What to do with suspected congenital hypothyroidism?

From the Guidelines

For suspected congenital hypothyroidism, immediate referral to pediatric endocrinology and prompt initiation of levothyroxine (L-thyroxine) treatment is essential. This approach is crucial because thyroid hormones play a vital role in brain development and growth, and any delay in treatment can lead to permanent intellectual disability and other developmental issues 1. The importance of early identification and treatment is highlighted by the fact that congenital hypothyroidism can be identified through newborn screening, but acquired hypothyroidism and hyperthyroidism may present later in infancy or childhood with motor delays.

Key Considerations for Treatment

• Treatment should begin as soon as possible after diagnosis, ideally within the first two weeks of life.
• The starting dose of levothyroxine is typically 10-15 mcg/kg/day given once daily, aiming to normalize thyroid hormone levels rapidly.
• Regular monitoring of thyroid function tests (TSH and free T4) is necessary, initially every 1-2 weeks until levels normalize, then every 1-3 months during the first year of life, and less frequently thereafter.
• Medication administration should be consistent, preferably 30 minutes before feeding, and crushed and mixed with a small amount of breast milk, formula, or water.

Importance of Early Treatment

Early treatment is critical because thyroid hormones are essential for normal brain development, and delays in treatment can result in permanent intellectual disability and growth problems. Even a few weeks without adequate thyroid hormone during the neonatal period can have lasting neurodevelopmental consequences, as suggested by the potential for motor delays in conditions like cerebral palsy and the importance of early identification and evaluation 1.

Long-Term Management

Treatment is typically lifelong for permanent congenital hypothyroidism, though some transient forms may allow for a trial off medication after age three. Parents should be educated about the importance of consistent medication administration and regular follow-up to ensure the best possible outcomes for their child.

From the FDA Drug Label

Levothyroxine sodium is indicated in patients from birth to less than 17 years of age: • As a replacement therapy in primary (thyroidal), secondary (pituitary), and tertiary (hypothalamic) congenital or acquired hypothyroidism. Rapid restoration of normal serum T4 concentrations is essential for preventing the adverse effects of congenital hypothyroidism on cognitive development as well as on overall physical growth and maturation. Therefore, initiate levothyroxine sodium therapy immediately upon diagnosis.

Suspected Congenital Hypothyroidism should be treated with levothyroxine sodium therapy as soon as possible after diagnosis.

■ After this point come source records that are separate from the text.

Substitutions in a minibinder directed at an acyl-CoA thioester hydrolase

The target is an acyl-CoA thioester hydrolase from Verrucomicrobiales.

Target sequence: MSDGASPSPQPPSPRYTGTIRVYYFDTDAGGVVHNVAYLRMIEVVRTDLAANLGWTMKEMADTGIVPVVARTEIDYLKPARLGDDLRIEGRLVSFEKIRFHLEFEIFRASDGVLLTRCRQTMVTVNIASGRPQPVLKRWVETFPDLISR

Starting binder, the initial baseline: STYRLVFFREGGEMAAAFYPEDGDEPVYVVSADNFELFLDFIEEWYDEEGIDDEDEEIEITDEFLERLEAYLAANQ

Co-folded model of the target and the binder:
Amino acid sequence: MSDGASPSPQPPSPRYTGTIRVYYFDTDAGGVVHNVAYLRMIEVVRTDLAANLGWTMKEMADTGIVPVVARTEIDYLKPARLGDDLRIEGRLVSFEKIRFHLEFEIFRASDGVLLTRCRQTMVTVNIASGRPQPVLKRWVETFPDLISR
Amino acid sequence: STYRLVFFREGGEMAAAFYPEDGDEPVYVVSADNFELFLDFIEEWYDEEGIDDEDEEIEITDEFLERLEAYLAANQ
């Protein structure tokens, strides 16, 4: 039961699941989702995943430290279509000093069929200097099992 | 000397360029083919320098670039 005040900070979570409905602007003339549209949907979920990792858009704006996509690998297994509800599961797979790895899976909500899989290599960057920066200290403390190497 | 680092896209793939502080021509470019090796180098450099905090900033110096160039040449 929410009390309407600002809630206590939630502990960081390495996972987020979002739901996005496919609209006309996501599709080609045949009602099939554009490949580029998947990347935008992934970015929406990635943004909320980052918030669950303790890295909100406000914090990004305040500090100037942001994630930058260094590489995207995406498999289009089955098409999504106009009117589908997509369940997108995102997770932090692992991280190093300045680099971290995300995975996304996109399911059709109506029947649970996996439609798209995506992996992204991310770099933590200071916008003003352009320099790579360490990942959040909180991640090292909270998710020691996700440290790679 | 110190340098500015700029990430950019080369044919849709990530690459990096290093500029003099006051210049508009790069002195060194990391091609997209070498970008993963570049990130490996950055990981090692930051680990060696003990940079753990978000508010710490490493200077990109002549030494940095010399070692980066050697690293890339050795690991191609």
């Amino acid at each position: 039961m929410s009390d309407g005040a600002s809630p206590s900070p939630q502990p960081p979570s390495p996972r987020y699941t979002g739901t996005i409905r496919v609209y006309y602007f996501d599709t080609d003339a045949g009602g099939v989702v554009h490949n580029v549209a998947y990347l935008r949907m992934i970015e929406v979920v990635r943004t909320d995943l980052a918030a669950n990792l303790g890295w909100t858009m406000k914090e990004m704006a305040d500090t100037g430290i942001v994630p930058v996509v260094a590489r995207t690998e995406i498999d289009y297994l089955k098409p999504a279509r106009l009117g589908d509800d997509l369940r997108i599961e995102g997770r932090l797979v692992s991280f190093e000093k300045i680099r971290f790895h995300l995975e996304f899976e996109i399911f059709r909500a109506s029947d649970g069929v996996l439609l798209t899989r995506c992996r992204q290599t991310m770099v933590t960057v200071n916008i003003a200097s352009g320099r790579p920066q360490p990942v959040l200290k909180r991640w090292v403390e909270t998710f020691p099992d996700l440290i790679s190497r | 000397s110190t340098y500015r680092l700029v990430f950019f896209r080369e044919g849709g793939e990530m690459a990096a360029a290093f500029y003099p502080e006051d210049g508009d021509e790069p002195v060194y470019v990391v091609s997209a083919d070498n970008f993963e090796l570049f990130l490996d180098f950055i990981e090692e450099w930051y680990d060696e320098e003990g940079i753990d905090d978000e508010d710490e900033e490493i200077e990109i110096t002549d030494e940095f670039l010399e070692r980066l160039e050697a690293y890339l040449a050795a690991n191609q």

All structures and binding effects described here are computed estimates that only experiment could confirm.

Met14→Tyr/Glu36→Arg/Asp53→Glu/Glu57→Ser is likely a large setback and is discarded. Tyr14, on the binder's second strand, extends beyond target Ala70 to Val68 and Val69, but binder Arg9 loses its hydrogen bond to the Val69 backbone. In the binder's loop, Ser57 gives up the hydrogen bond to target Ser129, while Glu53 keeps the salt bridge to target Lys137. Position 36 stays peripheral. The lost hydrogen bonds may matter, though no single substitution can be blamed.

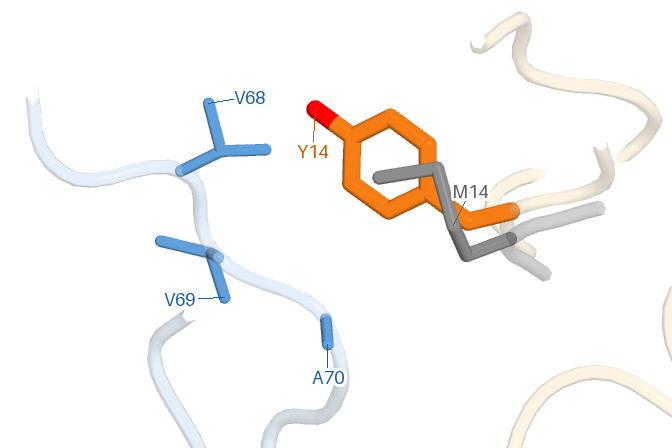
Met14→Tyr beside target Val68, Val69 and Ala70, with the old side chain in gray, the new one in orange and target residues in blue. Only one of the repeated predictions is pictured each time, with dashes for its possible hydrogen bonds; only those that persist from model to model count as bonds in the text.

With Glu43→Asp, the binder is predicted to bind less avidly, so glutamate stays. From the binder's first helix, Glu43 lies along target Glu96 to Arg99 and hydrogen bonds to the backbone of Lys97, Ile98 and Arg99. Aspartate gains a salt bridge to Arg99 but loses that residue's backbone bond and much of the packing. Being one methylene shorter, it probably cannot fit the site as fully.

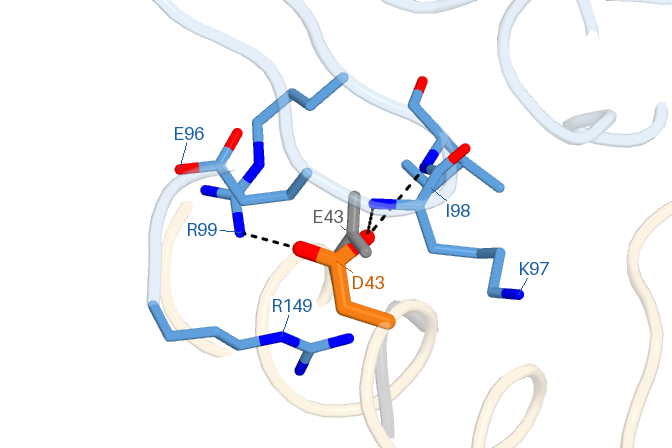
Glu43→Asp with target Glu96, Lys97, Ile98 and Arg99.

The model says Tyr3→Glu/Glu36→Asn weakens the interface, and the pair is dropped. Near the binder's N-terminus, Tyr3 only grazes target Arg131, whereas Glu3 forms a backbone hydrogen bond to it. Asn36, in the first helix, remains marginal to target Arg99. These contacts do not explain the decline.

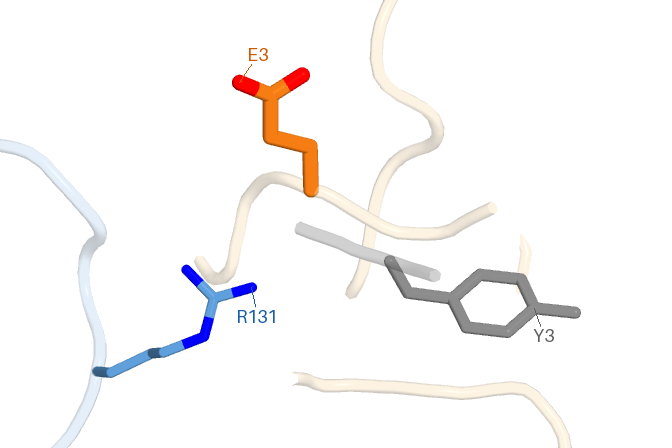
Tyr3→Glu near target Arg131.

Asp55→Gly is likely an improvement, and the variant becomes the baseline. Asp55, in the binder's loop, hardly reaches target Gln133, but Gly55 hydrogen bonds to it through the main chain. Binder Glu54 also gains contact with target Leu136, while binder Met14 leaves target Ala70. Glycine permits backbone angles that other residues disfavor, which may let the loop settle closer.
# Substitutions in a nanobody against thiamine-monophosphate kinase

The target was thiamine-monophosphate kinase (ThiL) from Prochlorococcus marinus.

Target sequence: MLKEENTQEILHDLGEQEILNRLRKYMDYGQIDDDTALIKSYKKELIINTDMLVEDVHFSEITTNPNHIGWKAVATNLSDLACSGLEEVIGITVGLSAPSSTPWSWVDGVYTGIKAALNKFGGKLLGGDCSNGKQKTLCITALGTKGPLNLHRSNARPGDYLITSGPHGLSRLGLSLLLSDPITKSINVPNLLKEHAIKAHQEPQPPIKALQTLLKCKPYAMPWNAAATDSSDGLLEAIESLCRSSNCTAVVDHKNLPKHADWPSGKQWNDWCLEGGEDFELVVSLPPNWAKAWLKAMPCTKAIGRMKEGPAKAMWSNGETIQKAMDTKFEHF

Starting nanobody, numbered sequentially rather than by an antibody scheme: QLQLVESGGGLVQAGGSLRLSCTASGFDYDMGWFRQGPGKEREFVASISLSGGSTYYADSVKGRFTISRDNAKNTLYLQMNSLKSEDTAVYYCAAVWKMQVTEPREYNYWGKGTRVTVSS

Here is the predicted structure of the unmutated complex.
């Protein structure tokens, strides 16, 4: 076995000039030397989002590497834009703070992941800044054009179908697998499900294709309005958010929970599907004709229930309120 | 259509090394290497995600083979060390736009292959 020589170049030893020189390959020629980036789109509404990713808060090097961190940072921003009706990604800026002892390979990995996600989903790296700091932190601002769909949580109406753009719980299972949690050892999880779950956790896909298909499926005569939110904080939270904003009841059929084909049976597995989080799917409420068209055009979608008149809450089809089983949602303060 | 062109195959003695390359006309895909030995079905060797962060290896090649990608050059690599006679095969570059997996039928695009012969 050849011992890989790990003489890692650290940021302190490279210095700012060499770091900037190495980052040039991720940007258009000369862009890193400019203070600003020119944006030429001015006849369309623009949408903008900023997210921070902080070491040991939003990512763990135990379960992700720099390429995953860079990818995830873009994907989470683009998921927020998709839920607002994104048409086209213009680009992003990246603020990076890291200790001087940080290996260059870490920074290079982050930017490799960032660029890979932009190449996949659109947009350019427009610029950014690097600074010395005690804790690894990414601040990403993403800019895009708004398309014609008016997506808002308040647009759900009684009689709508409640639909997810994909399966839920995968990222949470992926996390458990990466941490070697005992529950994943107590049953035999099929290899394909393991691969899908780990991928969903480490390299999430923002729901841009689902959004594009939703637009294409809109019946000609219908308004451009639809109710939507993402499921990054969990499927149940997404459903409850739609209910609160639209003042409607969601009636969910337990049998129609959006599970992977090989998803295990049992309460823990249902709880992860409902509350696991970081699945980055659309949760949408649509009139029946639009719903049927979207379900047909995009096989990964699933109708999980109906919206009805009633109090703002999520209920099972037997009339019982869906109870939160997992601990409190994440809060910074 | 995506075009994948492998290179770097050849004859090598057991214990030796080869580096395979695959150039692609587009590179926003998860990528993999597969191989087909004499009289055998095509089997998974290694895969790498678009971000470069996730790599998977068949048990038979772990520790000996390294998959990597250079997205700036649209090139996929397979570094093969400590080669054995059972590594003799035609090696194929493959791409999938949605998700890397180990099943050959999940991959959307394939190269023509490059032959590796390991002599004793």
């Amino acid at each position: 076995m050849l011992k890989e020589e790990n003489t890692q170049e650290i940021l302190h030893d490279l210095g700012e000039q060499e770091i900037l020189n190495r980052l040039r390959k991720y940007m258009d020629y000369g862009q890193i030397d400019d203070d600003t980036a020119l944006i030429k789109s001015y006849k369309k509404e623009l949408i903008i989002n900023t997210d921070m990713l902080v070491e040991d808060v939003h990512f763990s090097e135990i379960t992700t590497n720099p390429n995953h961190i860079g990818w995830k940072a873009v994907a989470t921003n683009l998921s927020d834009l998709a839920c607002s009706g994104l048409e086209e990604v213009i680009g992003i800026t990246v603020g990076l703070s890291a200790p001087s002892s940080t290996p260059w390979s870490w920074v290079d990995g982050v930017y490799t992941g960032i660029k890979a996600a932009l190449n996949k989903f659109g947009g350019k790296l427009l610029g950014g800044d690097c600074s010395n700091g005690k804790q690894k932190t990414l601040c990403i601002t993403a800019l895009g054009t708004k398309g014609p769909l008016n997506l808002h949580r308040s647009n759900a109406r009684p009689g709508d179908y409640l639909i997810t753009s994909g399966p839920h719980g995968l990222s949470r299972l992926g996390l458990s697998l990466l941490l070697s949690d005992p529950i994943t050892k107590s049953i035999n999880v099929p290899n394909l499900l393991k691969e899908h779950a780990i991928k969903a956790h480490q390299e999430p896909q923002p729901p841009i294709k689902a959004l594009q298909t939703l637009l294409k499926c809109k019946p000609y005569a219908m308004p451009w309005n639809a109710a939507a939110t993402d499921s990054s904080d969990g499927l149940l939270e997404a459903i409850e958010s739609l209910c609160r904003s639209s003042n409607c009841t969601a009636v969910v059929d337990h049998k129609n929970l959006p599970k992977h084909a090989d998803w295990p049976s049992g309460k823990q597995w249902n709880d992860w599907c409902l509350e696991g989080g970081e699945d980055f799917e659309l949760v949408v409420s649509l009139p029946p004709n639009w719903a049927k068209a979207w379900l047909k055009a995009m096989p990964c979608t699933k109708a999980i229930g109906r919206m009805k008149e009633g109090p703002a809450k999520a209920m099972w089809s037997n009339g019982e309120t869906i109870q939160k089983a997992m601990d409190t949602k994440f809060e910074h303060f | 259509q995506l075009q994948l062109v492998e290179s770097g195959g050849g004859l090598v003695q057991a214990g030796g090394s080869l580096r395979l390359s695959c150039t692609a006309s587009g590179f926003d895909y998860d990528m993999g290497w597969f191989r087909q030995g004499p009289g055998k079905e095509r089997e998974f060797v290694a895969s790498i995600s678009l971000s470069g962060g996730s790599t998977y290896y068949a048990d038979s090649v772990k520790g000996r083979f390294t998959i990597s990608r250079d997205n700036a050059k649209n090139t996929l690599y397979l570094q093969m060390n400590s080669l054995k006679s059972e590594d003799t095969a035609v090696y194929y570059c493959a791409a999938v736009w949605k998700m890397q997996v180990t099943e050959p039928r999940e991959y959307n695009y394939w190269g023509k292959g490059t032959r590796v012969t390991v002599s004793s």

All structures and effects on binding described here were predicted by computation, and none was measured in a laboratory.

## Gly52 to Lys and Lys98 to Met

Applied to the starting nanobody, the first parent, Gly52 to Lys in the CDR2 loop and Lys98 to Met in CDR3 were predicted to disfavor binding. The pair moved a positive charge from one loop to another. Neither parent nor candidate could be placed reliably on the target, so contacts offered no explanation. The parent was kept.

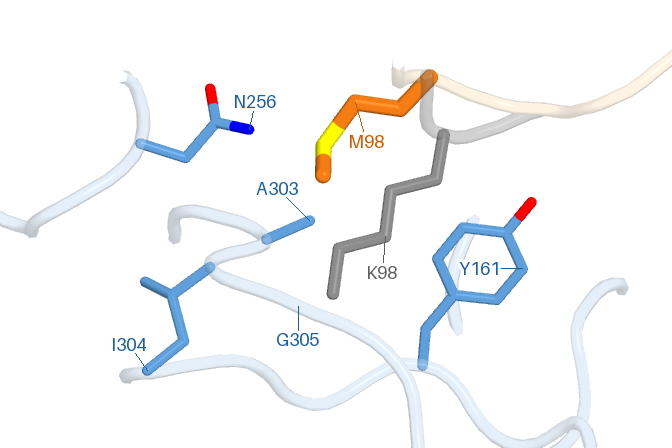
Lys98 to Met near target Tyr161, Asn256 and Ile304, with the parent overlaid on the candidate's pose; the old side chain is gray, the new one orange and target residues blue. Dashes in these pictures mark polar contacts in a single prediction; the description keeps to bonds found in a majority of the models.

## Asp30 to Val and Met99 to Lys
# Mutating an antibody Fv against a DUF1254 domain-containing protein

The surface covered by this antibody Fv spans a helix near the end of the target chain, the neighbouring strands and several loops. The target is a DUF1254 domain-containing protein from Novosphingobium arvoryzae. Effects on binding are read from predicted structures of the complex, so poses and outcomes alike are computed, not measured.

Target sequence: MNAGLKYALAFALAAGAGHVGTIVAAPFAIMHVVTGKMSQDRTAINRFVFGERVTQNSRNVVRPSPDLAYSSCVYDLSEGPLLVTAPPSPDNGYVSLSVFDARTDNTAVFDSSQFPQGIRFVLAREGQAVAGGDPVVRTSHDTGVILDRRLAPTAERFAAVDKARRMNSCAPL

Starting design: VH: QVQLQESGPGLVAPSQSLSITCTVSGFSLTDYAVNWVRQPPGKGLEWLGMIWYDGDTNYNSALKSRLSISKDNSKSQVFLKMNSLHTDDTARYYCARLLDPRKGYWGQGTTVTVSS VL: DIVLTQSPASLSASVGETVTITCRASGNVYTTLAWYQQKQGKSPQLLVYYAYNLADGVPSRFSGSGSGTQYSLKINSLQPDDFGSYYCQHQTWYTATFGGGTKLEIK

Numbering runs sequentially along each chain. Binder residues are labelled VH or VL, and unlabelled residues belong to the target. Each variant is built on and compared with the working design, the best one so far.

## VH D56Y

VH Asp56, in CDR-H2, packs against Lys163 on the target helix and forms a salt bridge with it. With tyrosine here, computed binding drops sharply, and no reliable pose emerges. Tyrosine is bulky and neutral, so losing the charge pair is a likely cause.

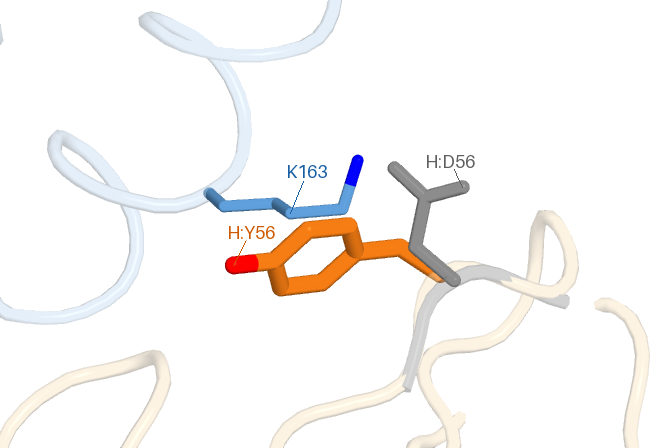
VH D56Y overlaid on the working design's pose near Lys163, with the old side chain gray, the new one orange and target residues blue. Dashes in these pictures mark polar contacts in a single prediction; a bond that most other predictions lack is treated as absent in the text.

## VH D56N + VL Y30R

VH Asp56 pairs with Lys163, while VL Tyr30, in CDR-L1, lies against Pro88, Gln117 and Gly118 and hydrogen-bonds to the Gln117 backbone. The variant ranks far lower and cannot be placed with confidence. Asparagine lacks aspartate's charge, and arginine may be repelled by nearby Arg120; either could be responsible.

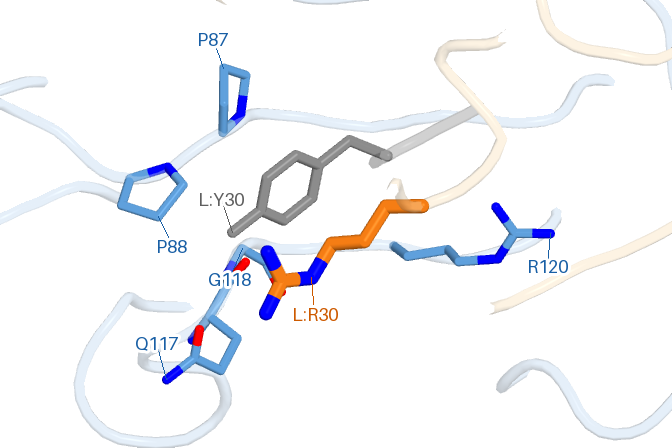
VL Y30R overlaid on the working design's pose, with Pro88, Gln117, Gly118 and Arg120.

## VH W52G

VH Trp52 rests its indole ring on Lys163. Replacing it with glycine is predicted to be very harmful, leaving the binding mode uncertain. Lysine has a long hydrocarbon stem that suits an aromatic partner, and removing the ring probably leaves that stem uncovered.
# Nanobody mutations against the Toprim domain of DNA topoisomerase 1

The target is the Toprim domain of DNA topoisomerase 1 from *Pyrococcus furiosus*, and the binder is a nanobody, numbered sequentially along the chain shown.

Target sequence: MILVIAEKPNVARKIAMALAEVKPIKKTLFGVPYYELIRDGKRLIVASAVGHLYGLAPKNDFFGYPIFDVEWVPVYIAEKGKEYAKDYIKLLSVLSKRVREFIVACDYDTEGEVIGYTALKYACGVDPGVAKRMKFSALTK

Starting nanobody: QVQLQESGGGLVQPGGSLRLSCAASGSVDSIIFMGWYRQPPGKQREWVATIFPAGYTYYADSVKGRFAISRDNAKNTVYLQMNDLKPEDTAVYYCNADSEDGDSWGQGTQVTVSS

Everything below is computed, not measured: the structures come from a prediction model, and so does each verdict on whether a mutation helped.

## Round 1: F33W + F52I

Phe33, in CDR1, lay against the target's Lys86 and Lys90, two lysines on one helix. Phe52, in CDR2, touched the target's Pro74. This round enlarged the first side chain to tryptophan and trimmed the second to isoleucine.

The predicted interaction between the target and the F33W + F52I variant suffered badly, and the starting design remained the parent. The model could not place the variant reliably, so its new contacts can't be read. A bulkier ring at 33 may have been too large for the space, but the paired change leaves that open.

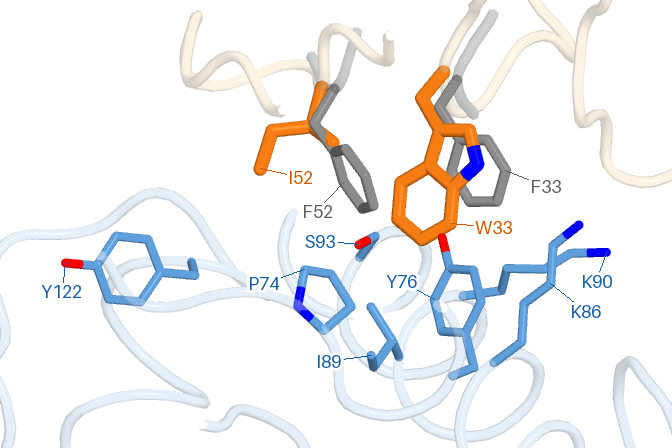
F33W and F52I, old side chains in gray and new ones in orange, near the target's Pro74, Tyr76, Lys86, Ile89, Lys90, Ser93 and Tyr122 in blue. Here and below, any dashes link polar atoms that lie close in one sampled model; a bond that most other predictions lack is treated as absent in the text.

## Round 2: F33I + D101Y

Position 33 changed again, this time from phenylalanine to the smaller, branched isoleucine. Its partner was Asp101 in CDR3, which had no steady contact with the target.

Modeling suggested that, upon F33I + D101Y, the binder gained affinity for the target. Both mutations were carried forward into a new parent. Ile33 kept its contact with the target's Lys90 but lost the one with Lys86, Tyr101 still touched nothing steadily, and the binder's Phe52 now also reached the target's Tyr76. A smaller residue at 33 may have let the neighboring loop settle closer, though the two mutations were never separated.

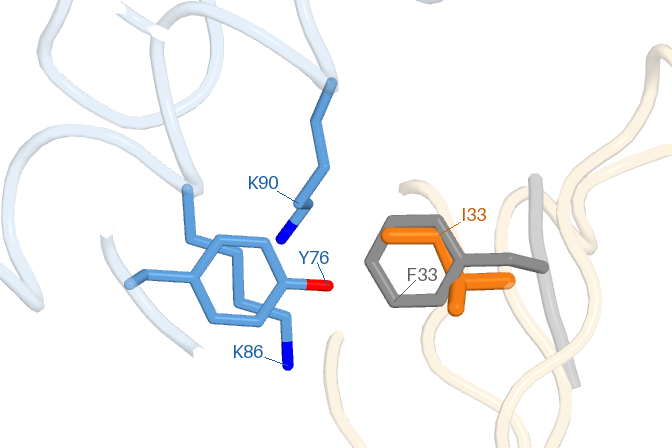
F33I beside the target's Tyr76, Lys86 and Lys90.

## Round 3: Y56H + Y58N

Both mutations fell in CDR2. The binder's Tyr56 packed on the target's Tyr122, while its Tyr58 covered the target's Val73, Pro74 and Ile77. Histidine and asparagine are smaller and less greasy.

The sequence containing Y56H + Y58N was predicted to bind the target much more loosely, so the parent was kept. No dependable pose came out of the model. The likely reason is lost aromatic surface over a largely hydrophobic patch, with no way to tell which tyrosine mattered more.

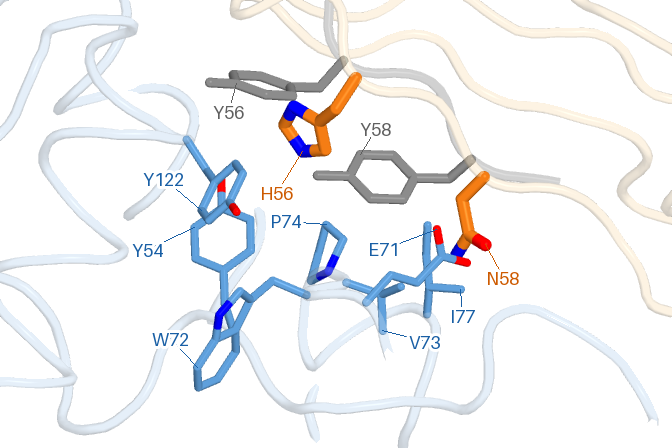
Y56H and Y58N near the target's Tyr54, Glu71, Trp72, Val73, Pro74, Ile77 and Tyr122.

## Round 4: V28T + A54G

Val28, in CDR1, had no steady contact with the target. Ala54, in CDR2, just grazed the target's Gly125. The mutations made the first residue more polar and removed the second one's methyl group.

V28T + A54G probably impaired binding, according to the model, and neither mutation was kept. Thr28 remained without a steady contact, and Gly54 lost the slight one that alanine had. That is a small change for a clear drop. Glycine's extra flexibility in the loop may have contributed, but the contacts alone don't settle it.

• The goal is to rapidly restore normal serum T4 concentrations to prevent adverse effects on cognitive development and physical growth and maturation.
• Levothyroxine sodium is generally continued for life in these patients 2.
• It is essential to closely monitor infants during the first 2 weeks of levothyroxine sodium therapy for cardiac overload and arrhythmias 2.

From the Research

Diagnosis and Screening

• Congenital hypothyroidism (CH) is a cause of preventable mental retardation, and timely diagnosis and treatment by the primary care physician is very important 3.
• Newborn screening (NBS) for CH should be performed in all infants, and prompt diagnosis by NBS leading to early and adequate treatment results in grossly normal neurocognitive outcomes in adulthood 4.
• NBS for CH should be performed between the second and fifth days of life with capillary blood done with a heel prick and must be confirmed by measurement of thyroid hormones in venous blood 3.

Treatment and Management

• The recommended initial treatment of CH is levothyroxine, 10 to 15 mcg/kg daily 4, 3.
• The goals of treatment are to maintain consistent euthyroidism with normal thyroid-stimulating hormone and with free thyroxine in the upper half of the age-specific reference range during the first 3 years of life 4.
• Treatment should not be delayed or suspended during the first 3 years of life due to the deleterious effect on neurodevelopment in case of low thyroid hormones during this time 3.
• Preterm or sick infants or those with Down syndrome require special consideration 3.

Special Considerations

• Controversy remains regarding the detection of thyroid dysfunction and optimal management of special populations, including preterm or low-birth-weight infants and infants with transient or mild CH, trisomy 21, or central hypothyroidism 4.
• Imaging studies for congenital hypothyroidism may be unlikely to change immediate management in the majority of cases, but can help establish an etiology for the condition, and in less-common causes of congenital hypothyroidism may have implications on treatment decisions, prognosis, and counseling 5.
• Physicians need to consider hypothyroidism in the face of clinical symptoms, even if NBS thyroid test results are normal, and measurement of serum thyroid-stimulating hormone and free thyroxine is indicated when clinical symptoms and signs of hypothyroidism are present 4.